Он и раньше спотыкался. Мистер Голд более осмотрителен, чем остальные. Он более тщательно подбирает слова. Но время от времени и он совершает эту ошибку: говорит ей, кто она, и что она любит, и что она чувствует, словно “ты добра” может заменить знание о себе и годы утраченных воспоминаний.
Словно ей необязательно все это открывать самой. (Может быть, она и добра. Может, это правда. А может, и нет).

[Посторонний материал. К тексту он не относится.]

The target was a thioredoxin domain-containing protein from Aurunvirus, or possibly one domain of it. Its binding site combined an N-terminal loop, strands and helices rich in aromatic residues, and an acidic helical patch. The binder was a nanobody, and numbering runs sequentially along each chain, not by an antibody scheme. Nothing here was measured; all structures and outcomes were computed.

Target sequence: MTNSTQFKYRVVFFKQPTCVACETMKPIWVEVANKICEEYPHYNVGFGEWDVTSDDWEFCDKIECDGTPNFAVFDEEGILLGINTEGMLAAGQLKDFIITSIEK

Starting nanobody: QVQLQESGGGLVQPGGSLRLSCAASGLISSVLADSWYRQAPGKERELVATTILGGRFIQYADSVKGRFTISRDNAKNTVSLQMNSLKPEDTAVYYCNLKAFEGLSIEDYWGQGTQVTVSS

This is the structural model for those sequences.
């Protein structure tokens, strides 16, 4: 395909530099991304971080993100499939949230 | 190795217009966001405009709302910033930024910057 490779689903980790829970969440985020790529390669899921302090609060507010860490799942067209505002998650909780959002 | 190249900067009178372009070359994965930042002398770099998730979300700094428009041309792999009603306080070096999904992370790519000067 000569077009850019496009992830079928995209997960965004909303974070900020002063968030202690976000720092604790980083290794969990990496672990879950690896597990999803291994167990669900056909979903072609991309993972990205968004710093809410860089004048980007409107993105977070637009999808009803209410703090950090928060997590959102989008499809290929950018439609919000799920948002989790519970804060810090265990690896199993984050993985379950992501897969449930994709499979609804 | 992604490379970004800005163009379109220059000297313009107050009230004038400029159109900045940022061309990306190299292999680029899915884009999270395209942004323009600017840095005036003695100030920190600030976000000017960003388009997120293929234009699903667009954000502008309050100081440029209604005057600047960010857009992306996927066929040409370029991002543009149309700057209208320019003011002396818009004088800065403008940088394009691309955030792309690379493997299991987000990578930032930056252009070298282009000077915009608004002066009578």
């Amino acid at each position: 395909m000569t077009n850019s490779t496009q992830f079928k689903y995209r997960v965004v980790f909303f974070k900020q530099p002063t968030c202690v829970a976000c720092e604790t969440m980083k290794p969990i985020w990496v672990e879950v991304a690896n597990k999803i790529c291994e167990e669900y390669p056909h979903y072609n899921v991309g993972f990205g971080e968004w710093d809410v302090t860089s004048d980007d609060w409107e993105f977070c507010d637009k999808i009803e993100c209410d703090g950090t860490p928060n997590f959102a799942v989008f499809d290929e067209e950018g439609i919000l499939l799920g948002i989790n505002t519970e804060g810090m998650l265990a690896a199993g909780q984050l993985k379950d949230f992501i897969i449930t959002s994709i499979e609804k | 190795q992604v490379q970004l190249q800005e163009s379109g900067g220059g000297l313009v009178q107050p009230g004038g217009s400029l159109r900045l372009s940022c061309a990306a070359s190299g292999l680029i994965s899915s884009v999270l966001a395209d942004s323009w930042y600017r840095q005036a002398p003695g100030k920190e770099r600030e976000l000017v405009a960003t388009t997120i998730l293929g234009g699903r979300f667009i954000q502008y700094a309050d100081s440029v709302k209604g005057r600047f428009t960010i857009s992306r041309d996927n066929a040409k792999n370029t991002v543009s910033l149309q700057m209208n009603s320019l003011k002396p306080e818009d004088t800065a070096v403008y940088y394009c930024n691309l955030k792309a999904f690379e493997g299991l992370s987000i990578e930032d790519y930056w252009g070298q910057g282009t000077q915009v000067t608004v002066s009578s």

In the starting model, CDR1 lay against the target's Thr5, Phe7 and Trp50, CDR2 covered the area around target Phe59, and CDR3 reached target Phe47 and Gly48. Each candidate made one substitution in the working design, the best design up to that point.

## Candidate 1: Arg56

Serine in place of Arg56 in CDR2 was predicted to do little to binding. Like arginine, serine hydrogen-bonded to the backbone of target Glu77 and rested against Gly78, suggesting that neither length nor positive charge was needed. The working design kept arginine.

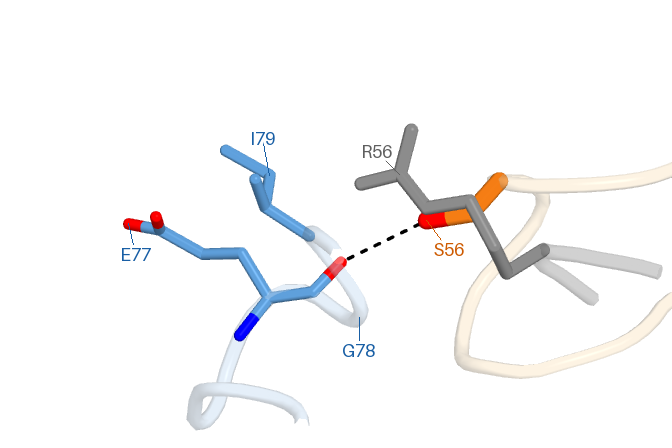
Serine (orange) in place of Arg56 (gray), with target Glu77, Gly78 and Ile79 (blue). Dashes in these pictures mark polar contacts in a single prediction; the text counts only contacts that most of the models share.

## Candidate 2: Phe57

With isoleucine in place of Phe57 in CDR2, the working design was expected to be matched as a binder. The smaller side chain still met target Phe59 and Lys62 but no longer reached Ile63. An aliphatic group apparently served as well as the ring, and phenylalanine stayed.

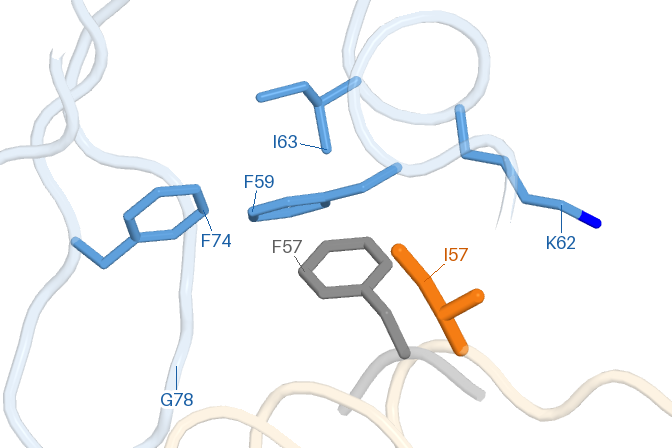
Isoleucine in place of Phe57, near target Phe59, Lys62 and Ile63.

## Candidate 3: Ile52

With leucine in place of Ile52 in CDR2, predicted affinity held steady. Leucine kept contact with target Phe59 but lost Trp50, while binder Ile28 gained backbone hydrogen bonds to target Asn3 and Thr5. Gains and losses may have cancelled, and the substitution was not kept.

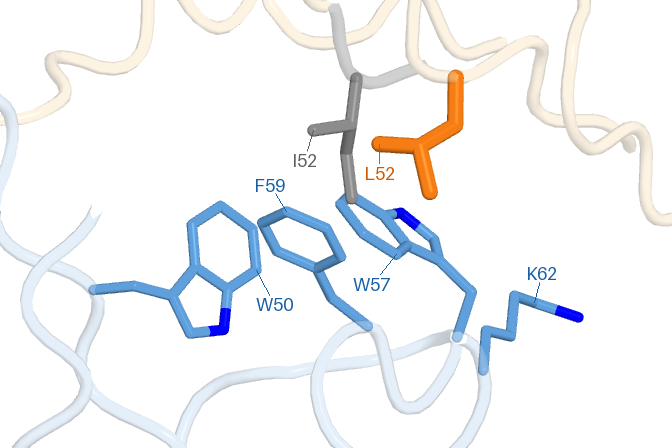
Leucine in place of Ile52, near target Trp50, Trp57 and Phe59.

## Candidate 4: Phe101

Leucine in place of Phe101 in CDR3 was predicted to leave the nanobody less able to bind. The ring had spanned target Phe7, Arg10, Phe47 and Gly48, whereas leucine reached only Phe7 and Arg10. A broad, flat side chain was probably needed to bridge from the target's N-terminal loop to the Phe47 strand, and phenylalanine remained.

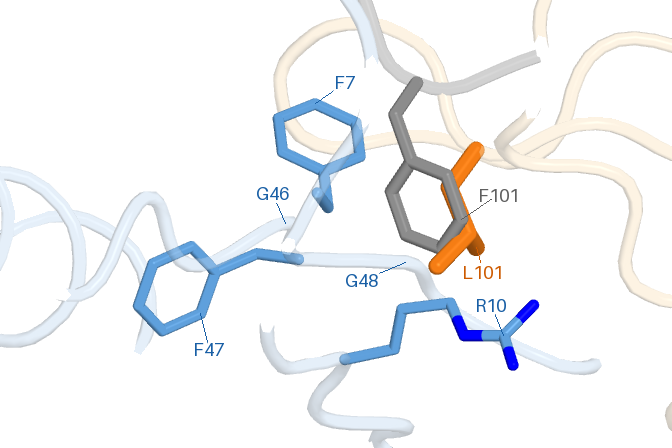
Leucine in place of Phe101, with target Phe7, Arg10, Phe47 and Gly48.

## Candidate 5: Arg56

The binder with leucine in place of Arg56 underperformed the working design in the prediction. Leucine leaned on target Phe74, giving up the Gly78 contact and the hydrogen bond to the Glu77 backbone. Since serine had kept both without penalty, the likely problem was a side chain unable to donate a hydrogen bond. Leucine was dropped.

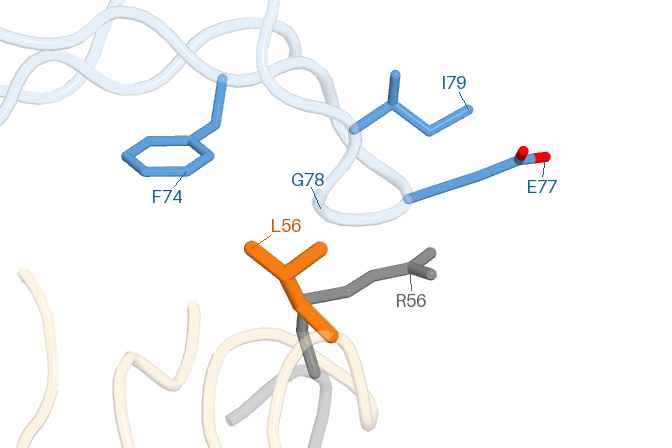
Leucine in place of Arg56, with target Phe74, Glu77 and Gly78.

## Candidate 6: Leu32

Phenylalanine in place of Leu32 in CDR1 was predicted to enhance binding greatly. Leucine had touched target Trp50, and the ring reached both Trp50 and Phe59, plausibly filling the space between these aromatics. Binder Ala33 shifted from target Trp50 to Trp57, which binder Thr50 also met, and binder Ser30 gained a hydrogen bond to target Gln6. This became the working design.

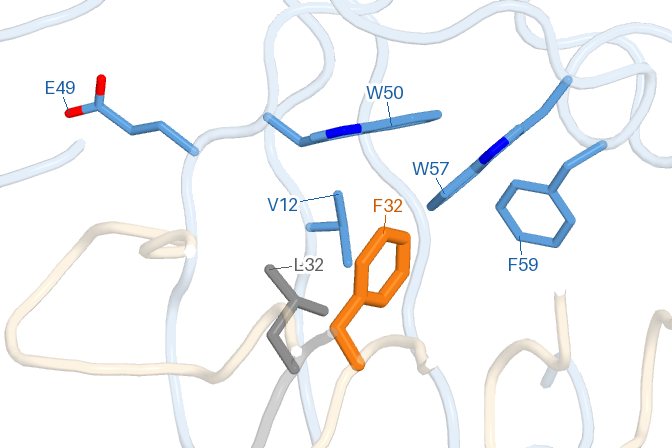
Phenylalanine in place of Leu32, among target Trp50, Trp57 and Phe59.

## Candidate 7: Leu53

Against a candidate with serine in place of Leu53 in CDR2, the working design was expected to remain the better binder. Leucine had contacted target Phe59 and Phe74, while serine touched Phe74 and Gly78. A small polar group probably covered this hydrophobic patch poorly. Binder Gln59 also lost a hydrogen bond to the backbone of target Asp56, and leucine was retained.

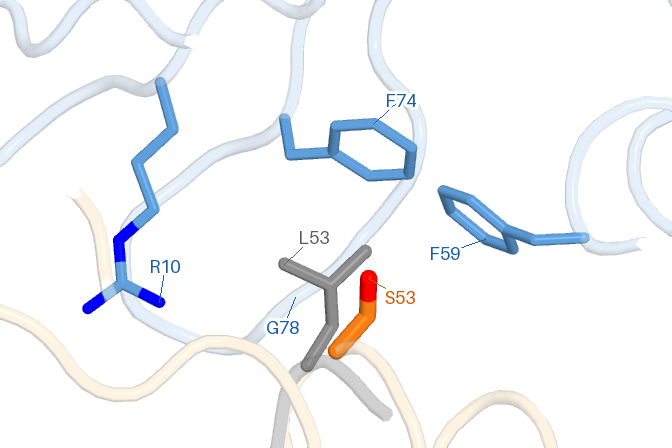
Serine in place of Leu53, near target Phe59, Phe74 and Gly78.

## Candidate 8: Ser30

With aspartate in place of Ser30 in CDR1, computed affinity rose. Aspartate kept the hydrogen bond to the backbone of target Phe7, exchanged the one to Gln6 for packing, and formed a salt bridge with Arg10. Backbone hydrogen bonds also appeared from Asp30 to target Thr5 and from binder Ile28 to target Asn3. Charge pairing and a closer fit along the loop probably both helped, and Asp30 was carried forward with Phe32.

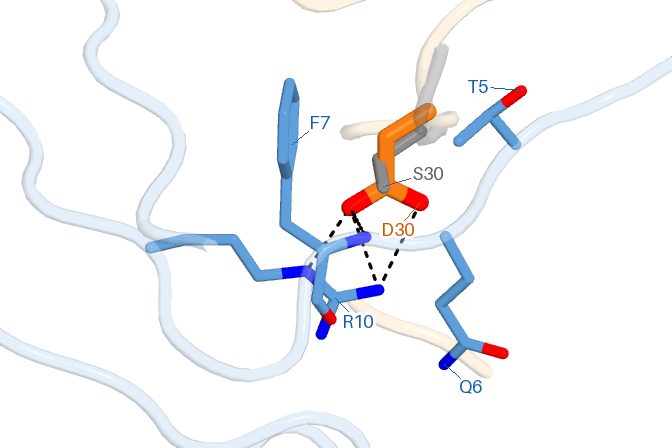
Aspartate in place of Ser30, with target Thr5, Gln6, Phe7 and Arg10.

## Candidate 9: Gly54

До сих пор он поправлялся, когда случайно говорил, что она умеет прощать или ждать, и ей не нужно было перебивать его. До сих пор.
- Вы снова это сделали.
- Сделал что?
- Вы сказали, что я смела.
- Да, сказал.
- Вы хотите сказать, что я была смела.
Он качает головой. Очень тихо говорит:
- Я хотел сказать, что вы очень смелы, мисс Френч.
Ее руки холодеют, а желудок пронизывает спазма, и хорошо, что они не заказали гамбургеры.
Она не смелая. Здесь где-то ошибка, и она не смелая, она боится (потому что он снова смотрит на нее так, словно он все о ней знает, и теперь она решила, что это хуже. Это хуже, чем быть для него незнакомкой).
Она больше не может оставаться здесь ни минуты. Не когда он смотрит на нее так, будто она - его воздух, его солнце, словно она есть, а не была.
Она хватает сумочку, маленький черный ридикюль, в котором лежат книга, губная помада и клубочек смятых долларов. Она кладет деньги на стол, не пересчитывая, и поднимается.
- Мне жаль, - говорит он, протягивая к ней руку. (Он сломлен, и она сломлена, и с нее хватит, она не может брать на себя ответственность за то, что он так изранен). - Белль, мне жаль. - (Кажется, все это время он говорит и говорил только это).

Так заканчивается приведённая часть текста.